Here, again, the operation of the engine in FIG. 5 is the same as that of FIG. 1.

Another modification, for example, is one wherein a plurality of cylinder and driving mechanism assemblies are suspended from a single support structure with a common enclosure which results in a machine of substantially less cost and weight and small size. Also, it provides a common set of auziliary equipment and accessories for all cylinders, such as, for example in a six cylinder version of such a multi-cylinder unit, only one common cooling system and a single starting unit in place of six individual ones. An obvious advantage of such a multistage cylinder unit over a crank-driven equivalent is that in the crank type multicylinder engine, even if only one cylinder is defective, the whole engine is incapacitated, whereas if any one or more of the cylinders in a multicylinder unit of the present invention fails, all of the remaining cylinders will still by full available. This feature also makes it possible to schedule sequential servicing of the individual cylinders to increase the availability of such a machine to practically 100%.

CONCLUSION

From the foregoing, it is apparent that this invention is a substantial improvement over the numerous prior art engines in this field in that it provides a quiet, compact, lightweight, inexpensive, efficient and substantially vibration free engine, that may be easily assembled, disassembled and serviced and has great versatility.

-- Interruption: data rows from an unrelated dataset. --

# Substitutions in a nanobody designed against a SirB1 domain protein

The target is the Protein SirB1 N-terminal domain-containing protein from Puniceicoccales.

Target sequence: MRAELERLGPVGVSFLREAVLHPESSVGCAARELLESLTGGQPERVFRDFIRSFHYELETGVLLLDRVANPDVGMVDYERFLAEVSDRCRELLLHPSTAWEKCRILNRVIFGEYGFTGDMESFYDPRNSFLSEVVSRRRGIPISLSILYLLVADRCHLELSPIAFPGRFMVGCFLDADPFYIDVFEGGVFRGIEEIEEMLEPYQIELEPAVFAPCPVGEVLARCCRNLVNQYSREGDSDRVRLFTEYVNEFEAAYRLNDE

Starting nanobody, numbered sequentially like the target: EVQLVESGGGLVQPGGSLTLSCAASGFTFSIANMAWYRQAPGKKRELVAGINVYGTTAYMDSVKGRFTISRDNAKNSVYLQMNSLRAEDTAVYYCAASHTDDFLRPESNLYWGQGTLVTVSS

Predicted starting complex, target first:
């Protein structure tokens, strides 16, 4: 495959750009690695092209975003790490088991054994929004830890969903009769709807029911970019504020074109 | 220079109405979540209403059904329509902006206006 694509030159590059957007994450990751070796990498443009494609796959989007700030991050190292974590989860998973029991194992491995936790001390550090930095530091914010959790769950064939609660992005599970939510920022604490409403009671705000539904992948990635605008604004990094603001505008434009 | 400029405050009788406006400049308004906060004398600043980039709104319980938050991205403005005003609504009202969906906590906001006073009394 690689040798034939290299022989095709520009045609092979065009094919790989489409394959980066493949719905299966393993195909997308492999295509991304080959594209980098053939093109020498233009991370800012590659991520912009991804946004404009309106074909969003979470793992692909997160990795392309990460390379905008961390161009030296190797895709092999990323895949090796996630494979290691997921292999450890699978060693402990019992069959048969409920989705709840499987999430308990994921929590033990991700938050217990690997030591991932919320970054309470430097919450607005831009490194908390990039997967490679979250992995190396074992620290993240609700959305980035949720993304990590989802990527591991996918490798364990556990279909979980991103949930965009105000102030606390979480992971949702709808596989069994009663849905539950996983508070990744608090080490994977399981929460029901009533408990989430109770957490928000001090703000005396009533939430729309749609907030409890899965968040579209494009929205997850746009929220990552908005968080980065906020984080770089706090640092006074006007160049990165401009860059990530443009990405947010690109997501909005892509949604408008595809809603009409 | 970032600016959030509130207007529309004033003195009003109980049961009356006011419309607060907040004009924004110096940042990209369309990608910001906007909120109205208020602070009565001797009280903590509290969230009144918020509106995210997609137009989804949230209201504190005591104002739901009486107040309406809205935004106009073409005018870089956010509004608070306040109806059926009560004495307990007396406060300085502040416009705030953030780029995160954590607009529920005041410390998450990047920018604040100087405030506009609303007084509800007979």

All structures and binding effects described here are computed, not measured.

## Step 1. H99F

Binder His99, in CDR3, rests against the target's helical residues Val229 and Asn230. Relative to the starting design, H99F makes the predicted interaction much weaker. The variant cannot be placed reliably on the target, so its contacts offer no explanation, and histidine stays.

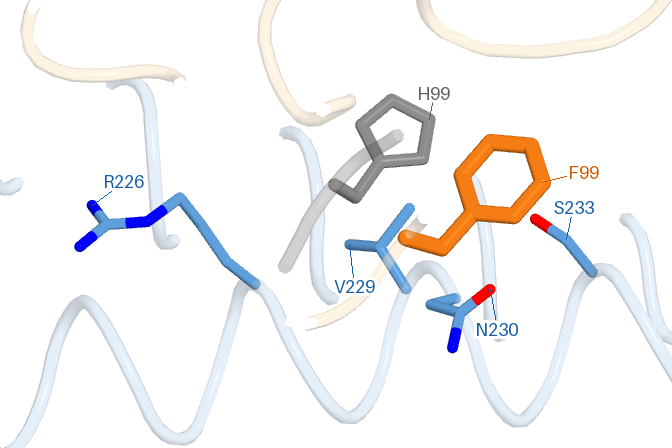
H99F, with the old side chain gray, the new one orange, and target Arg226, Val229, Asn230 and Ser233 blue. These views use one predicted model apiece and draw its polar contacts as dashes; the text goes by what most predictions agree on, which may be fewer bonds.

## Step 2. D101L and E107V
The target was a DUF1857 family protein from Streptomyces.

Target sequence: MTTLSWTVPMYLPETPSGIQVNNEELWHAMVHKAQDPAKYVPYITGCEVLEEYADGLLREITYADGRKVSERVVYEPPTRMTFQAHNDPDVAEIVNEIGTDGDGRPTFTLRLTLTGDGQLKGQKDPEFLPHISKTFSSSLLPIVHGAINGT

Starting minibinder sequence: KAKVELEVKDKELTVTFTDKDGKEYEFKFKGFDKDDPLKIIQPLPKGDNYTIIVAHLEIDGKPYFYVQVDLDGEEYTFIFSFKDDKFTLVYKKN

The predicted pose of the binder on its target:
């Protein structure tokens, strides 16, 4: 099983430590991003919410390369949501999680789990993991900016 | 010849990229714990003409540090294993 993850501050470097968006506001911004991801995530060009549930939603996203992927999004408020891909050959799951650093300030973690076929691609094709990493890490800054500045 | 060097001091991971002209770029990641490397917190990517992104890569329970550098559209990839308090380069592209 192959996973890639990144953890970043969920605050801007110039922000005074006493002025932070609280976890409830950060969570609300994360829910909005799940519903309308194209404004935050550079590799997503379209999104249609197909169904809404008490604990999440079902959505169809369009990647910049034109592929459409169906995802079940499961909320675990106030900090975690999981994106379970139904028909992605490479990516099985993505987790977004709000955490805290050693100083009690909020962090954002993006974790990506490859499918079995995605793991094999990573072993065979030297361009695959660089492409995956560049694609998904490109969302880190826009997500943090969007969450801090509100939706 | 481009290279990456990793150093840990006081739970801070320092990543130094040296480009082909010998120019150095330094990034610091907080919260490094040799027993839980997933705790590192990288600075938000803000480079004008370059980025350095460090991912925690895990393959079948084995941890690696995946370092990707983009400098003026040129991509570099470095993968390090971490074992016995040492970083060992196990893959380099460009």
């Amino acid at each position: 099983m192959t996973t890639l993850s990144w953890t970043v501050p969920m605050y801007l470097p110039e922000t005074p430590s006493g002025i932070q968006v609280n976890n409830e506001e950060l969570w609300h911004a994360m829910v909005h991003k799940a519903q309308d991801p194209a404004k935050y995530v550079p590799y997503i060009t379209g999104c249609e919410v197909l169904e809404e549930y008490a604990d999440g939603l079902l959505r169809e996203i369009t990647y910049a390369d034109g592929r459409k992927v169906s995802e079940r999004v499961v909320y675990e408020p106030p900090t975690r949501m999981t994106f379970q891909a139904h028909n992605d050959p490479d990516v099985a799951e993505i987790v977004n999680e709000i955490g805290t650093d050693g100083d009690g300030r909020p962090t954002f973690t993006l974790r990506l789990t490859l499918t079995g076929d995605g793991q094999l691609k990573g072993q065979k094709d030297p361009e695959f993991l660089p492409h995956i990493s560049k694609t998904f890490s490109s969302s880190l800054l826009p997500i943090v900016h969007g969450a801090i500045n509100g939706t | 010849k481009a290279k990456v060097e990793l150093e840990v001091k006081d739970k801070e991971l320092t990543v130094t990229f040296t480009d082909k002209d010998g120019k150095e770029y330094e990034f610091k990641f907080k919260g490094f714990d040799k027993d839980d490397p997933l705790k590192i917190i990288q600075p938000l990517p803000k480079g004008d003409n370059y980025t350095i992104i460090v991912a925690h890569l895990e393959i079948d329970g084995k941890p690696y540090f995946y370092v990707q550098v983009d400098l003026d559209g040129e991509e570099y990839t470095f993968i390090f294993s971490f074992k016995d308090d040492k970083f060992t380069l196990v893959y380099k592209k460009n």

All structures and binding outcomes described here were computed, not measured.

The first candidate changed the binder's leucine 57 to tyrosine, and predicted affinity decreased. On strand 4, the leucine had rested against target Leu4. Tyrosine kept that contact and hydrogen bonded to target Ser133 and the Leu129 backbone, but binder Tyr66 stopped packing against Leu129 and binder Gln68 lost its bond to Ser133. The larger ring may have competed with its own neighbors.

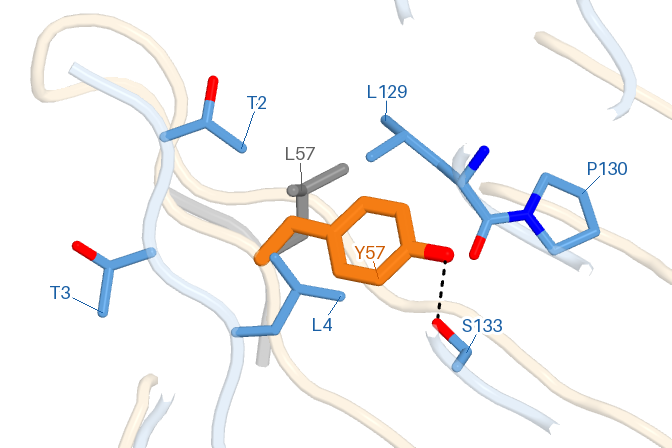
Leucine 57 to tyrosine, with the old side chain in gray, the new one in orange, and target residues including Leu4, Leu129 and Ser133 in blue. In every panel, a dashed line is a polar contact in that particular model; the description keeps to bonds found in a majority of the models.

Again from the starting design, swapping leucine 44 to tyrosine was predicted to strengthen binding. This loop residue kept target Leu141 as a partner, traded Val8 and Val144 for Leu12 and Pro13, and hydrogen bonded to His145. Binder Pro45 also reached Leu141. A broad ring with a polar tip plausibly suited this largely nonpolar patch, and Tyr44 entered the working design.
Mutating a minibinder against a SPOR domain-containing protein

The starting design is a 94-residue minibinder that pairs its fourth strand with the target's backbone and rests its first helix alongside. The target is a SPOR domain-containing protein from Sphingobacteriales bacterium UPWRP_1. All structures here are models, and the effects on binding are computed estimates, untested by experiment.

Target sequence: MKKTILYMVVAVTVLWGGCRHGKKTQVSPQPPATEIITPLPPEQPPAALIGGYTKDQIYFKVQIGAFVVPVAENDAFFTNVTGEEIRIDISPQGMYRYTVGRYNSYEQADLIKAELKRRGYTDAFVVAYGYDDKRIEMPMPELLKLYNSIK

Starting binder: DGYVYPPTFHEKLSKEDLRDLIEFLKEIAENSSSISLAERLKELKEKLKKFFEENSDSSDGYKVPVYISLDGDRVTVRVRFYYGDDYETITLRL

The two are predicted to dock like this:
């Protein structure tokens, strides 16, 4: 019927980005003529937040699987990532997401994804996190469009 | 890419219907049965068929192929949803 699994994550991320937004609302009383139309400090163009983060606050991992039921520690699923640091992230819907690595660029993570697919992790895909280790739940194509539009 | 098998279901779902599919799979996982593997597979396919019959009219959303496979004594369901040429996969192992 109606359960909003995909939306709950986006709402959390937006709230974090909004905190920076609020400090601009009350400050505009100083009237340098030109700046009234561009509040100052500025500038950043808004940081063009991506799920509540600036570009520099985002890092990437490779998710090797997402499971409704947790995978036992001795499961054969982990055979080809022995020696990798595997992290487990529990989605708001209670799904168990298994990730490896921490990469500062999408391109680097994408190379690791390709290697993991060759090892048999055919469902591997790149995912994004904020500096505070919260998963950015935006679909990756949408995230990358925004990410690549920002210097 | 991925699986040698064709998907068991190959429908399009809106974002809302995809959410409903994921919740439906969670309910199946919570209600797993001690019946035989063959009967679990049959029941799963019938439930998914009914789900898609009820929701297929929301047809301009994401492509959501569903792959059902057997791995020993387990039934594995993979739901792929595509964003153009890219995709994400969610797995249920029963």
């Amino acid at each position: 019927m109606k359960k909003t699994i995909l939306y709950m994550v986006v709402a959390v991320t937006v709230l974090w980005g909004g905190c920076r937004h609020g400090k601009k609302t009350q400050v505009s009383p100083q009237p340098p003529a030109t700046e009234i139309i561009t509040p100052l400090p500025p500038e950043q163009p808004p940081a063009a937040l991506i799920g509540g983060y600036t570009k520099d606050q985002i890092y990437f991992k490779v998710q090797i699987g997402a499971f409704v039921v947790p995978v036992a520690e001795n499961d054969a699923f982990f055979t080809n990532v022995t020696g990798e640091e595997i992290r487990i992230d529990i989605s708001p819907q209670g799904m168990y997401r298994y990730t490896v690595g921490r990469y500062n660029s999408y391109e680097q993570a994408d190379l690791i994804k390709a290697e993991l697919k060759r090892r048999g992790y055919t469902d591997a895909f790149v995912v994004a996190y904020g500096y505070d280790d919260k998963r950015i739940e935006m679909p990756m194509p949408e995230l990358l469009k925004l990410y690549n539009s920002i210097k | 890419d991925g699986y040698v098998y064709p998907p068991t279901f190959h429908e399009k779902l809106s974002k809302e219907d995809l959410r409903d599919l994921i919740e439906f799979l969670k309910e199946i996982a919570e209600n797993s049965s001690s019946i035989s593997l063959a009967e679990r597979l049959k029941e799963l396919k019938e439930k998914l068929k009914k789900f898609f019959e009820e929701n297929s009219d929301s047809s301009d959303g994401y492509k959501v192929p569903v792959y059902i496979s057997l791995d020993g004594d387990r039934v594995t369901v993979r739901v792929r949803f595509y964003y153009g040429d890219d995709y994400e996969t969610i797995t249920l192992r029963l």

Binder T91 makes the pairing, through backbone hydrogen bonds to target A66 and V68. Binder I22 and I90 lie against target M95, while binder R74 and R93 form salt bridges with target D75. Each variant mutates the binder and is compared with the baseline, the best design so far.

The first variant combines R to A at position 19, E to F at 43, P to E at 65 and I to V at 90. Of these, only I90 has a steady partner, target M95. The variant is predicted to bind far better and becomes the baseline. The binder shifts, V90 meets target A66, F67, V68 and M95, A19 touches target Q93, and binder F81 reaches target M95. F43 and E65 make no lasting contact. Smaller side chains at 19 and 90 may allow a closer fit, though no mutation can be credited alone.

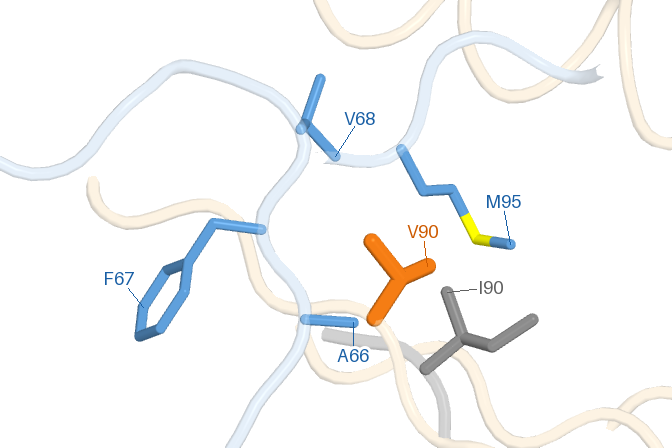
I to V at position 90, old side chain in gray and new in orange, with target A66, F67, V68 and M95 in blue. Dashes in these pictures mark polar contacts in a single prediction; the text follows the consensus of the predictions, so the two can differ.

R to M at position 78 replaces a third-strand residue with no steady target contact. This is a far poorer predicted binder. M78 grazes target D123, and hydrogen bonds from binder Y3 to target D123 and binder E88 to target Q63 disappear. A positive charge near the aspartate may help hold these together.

It is also easily adapted to operate various energy absorbing devices without major changes in the basec design.

Claims

I claim:

1. A compact and substantially vibration free engine of the unsymmetrical free piston type for driving a compressor or other energy absorbing device comprising: a cylinder, support means for supportingo ne end only of said cylinder, first and second pistons in said cylinder with a combustion chamber therebetween, the first piston having a first rod extending through a first end of said cylinder, the second piston having a second rod extending through a second end of said cylinder and having a double rack thereon beyond said second cylinder end, a pair of spaced pinion gears beyond said second end with one each engaging one side each of said double rack, a pair of spaced and rigidly connected racks having one each of the connected racks engaging one each of said pinion gears, a drive shaft extending from one of said first or second rods for driving an energy absorbing device, and drive means located along the side of the cylinder and extending from said spaced racks to the rod beyond the opposite cylinder end so that as said pistons move apart each will exert a force on said drive shaft in the same direction.

2. An engine as defined in claim 1 wherein said drive means is symmetrical with respect to the axes of said first and second rods.

3. An engine as defined in claim 1 wherein the total mass of one of said pistons and the elements connected thereto and movable therewith equal the total mass of the drive shaft and the piston and other elements connected thereto minus the mass of the energy absorbing device to be moved thereby.

4. An engine as defined in claim 1 wherein the longitudinal axes of said cylinder and support means are substantially coaxial.

5. An engine as defined in claim 1 wherein said support means is in the form of a skeleton type of housing.

6. An engine as defined in claim 1 wherein said support means includes a plurality of structural members spaced around said cylinder.

7. An engine as defined in claim 1 wherein said drive shaft is an extension of said second rod beyond said double rack.

8. An engine as defined in claim 7 wherein a second drive shaft extends from the other of said rods beyond said yoke.

9. An engine as defined in claim 1 wherein said support means is located at least partially around said cylinder and includes a wall extending transversely with respect to the axis of the cylinder and to which said one end of said cylinder is secured.

10. An engine as defined in claim 9 wherein a plurality of said cylinder, pistons and driving means are supported from said wall.